While nanoscale photovoltaics are not a new invention, Lieber's nanowires are both more efficient and more durable than others. The nanowires can convert up to 3.4 percent of received sunlight into electricity, and almost 5 percent in concentrated light. The wires also do not degrade under these conditions the way organic photovoltaics do.
The wire itself, like traditional amorphous silicon solar cells, uses three types of silicon. A core doped with B2H6 is first grown, then covered with a layer of pure silicon. A third layer, doped with PH3 follows, after which the wire is coated with a protective mask. This layering creates an electric field between the core and the outer silicon layer, with the pure silicon acting as a resistor. Photons striking the wire create electricity and holes in in the neutral layer, which then separate into the core and outer layer.
While the core of the wire is a single crystal, the outer layers are nanocrystalline. Lieber believes the nanocrystalline structure is the key to the the wire's enhanced absorption properties over that of single-crystal materials.

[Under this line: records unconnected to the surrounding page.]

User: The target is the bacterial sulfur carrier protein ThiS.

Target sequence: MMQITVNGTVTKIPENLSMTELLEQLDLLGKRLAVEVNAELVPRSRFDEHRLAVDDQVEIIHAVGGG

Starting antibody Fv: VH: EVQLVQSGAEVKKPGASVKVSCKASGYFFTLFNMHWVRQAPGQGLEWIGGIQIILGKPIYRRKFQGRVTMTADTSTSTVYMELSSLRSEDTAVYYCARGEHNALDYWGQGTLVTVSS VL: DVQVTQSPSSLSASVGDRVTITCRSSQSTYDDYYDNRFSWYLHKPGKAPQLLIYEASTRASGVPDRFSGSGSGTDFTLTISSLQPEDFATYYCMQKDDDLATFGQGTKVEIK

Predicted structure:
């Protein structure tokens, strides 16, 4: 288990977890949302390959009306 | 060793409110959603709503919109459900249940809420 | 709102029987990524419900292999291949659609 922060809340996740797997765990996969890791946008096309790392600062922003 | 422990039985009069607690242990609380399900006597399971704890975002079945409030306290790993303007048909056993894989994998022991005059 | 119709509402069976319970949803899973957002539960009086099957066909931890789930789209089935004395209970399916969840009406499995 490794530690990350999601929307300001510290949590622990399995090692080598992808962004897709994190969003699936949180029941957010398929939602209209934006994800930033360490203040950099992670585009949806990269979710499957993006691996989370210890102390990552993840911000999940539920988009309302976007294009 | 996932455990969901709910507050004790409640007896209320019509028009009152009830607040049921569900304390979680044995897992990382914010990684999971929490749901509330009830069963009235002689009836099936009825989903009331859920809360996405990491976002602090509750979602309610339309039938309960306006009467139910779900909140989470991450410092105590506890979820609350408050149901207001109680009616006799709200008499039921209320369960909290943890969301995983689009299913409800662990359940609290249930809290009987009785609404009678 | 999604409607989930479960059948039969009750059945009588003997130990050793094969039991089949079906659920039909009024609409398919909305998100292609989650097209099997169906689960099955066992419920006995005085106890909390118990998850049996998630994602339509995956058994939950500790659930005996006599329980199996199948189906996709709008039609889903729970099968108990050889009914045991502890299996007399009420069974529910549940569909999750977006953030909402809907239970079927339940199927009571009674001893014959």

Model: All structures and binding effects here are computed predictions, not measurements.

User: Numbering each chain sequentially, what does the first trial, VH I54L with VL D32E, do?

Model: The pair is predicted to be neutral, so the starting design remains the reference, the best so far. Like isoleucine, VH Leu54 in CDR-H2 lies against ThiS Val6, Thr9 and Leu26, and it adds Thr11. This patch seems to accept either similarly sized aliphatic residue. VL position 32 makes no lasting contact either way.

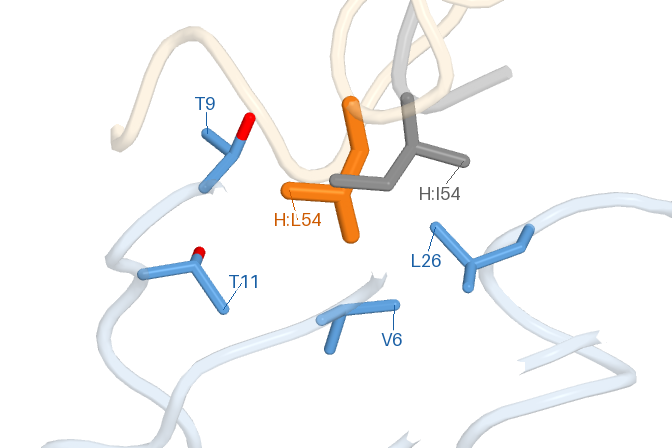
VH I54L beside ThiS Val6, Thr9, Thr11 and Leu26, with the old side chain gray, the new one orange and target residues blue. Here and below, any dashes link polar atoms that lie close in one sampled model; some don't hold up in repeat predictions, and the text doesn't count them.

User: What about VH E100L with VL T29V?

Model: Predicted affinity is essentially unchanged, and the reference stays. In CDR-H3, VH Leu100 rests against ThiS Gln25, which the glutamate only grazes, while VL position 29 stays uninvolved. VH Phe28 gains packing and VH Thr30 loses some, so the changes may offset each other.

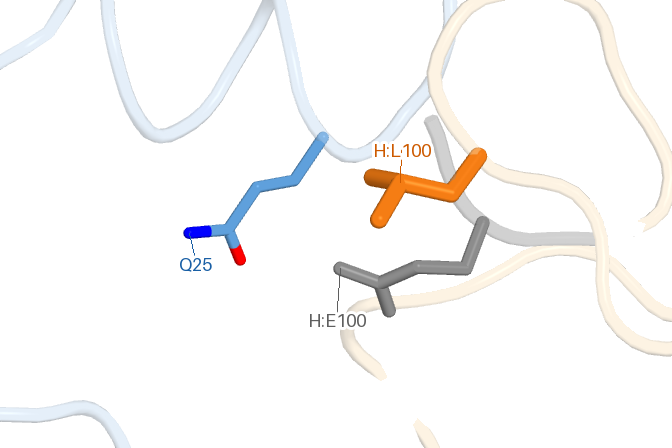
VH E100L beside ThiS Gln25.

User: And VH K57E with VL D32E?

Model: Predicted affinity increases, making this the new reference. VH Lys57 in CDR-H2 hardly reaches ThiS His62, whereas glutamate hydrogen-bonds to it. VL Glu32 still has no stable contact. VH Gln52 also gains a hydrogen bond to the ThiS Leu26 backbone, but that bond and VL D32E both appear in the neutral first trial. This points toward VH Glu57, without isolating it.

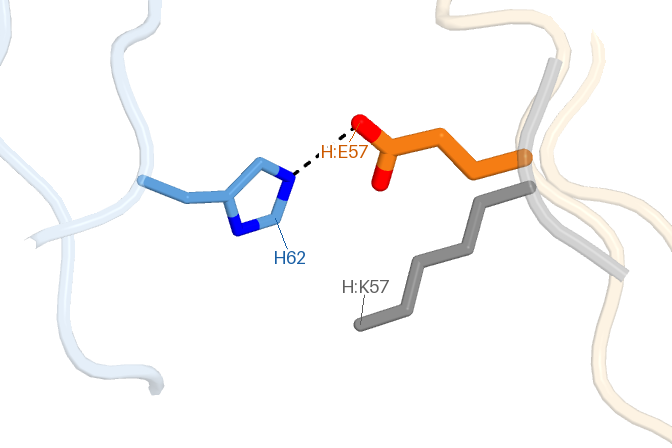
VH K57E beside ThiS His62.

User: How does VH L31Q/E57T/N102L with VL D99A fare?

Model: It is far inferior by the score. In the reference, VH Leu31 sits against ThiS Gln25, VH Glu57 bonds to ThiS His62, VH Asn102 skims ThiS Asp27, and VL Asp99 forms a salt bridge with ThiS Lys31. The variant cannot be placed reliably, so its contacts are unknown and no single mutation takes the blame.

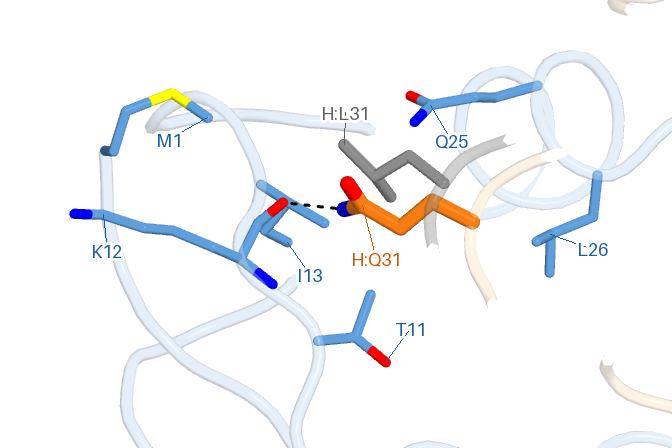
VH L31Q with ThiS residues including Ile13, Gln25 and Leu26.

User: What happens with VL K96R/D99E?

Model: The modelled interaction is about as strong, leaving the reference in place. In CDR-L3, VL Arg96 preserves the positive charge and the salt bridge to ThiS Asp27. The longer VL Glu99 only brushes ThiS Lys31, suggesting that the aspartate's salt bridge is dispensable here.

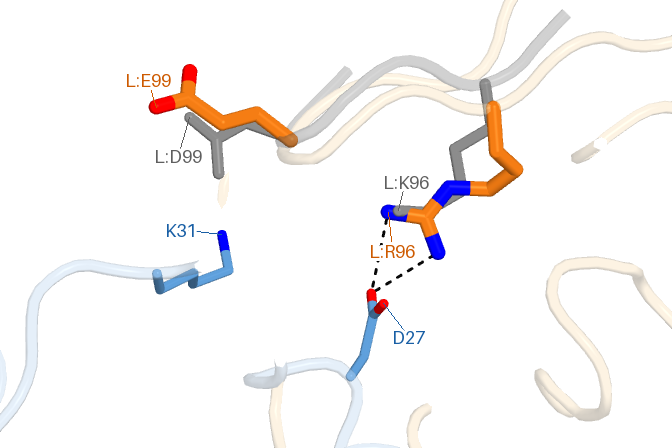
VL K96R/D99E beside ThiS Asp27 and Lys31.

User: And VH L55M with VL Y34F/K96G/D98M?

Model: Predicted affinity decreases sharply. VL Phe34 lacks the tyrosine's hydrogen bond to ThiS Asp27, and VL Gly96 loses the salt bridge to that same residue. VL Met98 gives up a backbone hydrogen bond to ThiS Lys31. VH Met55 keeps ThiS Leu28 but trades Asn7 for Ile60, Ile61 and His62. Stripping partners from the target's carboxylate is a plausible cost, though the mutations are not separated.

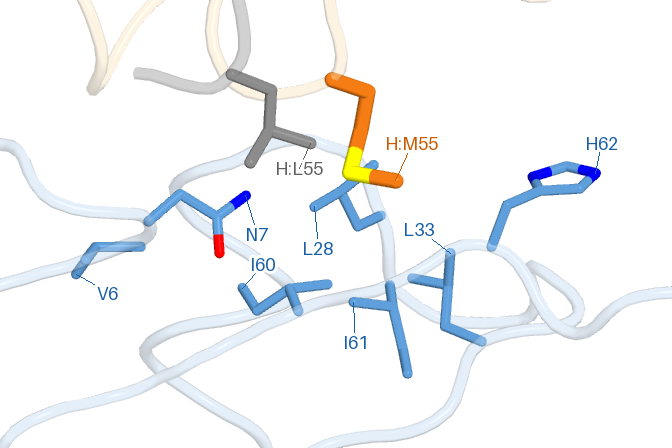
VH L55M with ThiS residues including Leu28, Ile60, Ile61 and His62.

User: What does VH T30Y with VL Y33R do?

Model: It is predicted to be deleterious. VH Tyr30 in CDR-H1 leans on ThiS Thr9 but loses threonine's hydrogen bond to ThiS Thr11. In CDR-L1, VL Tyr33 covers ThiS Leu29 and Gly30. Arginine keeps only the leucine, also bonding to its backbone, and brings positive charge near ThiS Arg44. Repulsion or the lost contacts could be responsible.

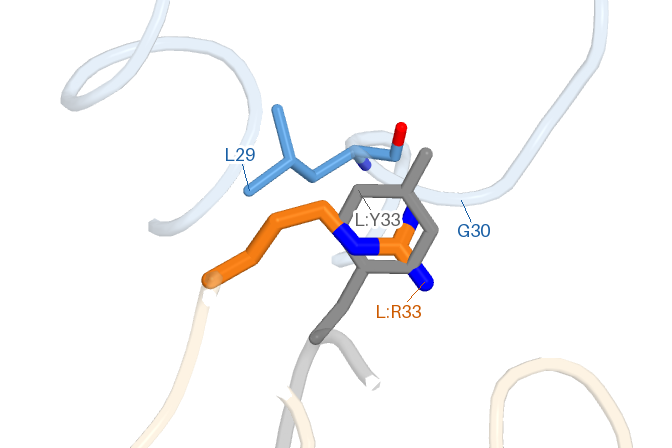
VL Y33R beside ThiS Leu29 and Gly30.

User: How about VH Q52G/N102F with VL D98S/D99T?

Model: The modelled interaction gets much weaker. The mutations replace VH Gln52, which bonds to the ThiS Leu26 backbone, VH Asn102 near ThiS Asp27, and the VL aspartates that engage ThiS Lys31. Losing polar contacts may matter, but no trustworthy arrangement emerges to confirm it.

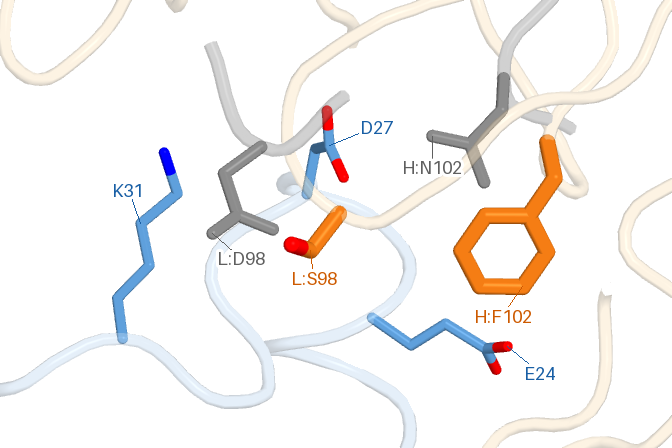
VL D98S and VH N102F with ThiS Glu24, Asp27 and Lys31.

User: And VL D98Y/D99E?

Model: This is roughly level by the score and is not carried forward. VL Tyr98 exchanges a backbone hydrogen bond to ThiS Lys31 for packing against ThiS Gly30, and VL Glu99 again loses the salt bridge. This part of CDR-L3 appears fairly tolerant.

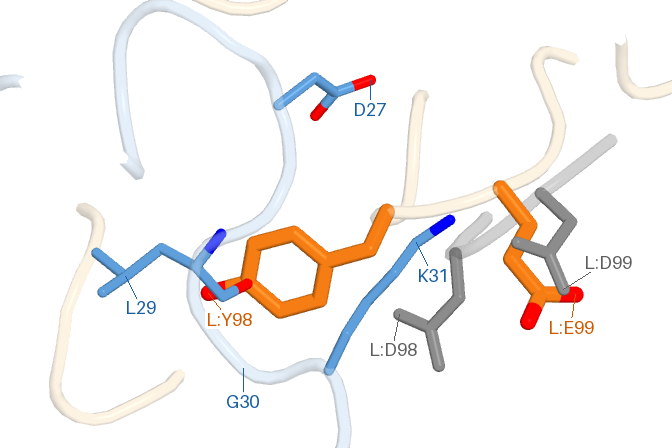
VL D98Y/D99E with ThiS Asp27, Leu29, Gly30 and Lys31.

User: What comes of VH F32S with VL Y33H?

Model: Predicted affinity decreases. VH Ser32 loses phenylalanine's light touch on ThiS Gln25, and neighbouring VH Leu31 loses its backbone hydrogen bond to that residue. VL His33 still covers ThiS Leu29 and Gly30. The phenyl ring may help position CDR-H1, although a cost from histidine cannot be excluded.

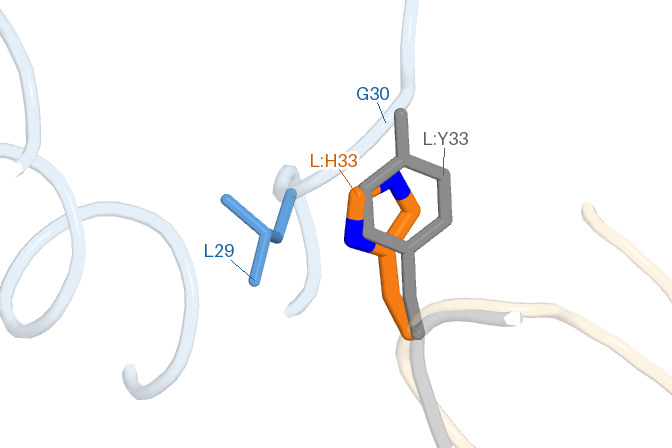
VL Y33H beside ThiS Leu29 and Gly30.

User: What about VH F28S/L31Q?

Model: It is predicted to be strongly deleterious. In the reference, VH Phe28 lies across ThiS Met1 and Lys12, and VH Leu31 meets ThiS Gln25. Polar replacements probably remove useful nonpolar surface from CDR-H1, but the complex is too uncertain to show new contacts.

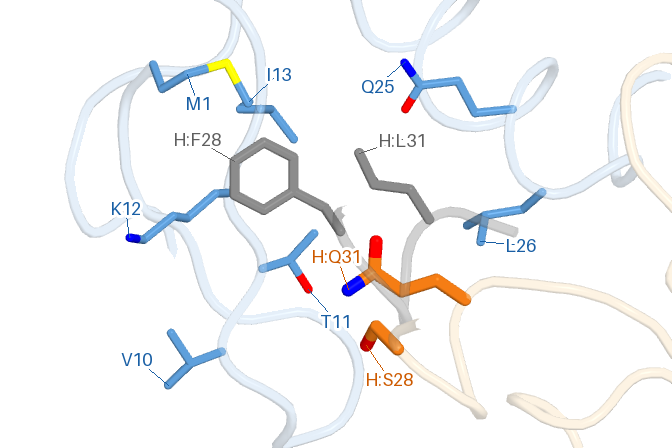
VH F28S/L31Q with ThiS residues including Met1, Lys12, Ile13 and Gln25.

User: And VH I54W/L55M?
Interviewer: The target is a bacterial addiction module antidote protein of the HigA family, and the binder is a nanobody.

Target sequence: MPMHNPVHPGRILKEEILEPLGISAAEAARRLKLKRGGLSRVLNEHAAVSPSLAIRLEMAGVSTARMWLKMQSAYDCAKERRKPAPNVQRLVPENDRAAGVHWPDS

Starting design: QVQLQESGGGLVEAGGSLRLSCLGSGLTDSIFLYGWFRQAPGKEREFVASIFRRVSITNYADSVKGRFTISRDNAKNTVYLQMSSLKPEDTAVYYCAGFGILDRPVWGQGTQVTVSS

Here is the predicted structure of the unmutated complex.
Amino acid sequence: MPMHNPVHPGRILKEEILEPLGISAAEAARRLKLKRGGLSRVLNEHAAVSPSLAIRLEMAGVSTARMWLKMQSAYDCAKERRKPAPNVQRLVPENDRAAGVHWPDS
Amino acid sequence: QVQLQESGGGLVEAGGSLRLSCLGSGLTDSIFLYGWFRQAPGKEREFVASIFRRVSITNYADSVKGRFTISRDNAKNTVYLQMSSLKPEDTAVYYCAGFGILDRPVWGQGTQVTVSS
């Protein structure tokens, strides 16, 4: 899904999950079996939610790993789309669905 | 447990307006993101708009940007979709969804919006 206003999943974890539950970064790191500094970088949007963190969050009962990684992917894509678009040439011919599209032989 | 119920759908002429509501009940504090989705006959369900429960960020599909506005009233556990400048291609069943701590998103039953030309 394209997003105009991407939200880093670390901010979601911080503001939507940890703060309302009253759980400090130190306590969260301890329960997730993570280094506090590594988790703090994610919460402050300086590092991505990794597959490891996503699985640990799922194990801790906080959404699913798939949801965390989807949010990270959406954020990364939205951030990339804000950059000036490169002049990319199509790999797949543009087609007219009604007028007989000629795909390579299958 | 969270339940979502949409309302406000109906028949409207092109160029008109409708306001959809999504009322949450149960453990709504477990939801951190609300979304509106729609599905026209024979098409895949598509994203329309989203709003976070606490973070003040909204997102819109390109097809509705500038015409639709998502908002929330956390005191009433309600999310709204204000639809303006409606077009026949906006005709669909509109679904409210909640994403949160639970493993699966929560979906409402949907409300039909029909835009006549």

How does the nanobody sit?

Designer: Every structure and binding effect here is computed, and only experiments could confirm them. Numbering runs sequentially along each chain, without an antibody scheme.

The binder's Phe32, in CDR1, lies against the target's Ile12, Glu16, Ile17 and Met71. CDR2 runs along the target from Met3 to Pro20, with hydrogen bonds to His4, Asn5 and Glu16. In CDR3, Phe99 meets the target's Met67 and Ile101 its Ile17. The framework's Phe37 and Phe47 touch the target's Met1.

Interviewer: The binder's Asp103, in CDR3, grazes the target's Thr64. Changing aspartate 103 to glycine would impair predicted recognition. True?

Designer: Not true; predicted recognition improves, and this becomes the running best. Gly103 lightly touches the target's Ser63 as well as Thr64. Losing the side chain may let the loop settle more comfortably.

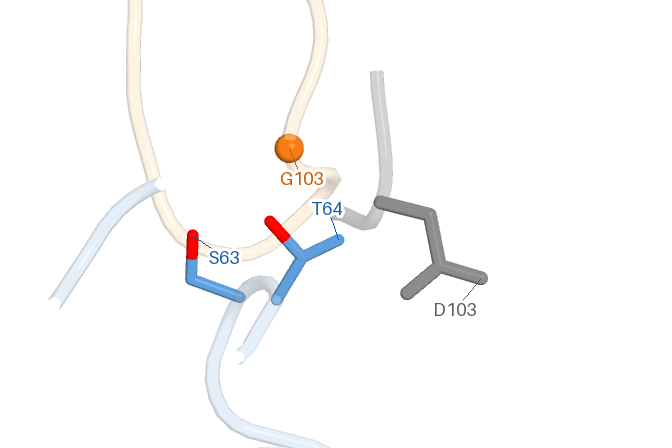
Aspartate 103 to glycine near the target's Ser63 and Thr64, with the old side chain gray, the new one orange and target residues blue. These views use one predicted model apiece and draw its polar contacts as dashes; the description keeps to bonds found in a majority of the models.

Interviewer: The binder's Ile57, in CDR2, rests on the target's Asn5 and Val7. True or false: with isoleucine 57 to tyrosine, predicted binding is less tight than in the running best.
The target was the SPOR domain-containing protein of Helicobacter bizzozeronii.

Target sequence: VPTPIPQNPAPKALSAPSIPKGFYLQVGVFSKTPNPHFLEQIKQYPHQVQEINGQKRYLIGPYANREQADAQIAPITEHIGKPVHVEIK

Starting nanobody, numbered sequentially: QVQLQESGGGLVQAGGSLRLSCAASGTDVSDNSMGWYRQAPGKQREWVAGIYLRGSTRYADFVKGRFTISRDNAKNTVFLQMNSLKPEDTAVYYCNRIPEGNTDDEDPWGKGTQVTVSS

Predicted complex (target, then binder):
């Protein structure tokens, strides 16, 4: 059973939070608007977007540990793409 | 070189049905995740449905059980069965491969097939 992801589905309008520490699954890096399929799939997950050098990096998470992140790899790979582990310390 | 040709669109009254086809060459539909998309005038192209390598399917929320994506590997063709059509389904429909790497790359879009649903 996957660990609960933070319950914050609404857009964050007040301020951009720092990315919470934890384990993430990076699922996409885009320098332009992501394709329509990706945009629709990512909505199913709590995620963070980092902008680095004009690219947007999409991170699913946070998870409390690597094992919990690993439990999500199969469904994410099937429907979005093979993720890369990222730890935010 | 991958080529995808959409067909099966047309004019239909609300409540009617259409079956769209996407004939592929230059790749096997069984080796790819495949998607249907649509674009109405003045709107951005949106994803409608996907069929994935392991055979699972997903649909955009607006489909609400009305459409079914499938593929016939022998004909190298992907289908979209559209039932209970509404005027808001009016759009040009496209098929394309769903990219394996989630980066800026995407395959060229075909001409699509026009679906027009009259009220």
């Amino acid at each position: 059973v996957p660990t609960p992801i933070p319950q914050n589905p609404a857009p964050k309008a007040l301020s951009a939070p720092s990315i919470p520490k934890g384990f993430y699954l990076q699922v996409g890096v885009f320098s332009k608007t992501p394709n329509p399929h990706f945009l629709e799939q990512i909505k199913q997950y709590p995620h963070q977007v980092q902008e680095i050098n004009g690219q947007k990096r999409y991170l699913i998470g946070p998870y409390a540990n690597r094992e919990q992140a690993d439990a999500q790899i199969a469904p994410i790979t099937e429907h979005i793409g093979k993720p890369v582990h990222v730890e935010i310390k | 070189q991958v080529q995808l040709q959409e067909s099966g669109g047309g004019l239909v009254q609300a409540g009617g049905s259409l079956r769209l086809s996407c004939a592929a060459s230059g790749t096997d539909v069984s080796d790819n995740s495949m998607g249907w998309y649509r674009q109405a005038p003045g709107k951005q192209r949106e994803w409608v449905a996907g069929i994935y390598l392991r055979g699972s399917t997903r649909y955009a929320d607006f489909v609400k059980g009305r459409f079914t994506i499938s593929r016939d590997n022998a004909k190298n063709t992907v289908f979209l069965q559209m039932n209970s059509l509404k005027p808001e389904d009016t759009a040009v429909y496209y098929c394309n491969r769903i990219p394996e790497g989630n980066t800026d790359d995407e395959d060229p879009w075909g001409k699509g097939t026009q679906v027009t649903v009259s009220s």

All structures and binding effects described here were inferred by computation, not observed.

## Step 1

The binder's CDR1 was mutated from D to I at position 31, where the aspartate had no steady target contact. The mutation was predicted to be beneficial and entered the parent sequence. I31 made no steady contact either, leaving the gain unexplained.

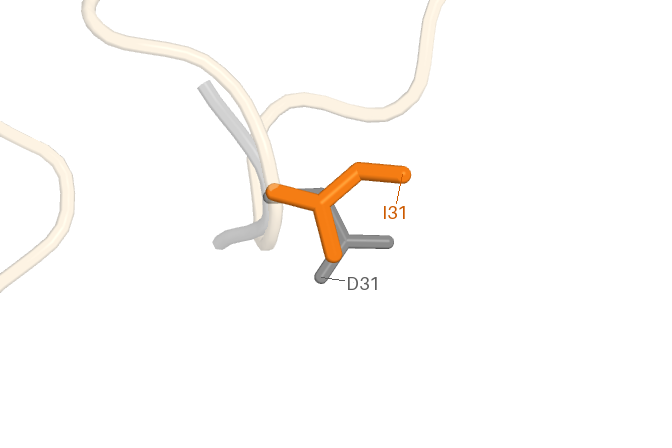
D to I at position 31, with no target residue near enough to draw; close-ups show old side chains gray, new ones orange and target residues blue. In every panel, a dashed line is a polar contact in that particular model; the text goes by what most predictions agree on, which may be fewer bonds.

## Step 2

To gather electricity from the wires, the outer layers are first etched away to expose the core. Then, using lithography, metallic contacts are laid down and attached to the exposed wire.
The cells, Lieber says, are not ready for commercial application. Typical commercial solar cells have an efficiency of 12 to 18 percent, compared to the nanowire's 3.4 percent. Lieber plans to research ways to boost the efficiency of the wire, targeting a 10 to 15 percent yield. Even at these levels, the low production cost could make them viable in larger applications.
“It will have to be unique to be an economically viable application, some place where you want durability and flexibility, where if it gets destroyed, people don't care,” said Lieber.
The nanowires have already been used to power various electronics, including a nanoelectronic pH sensor and a cancer detector.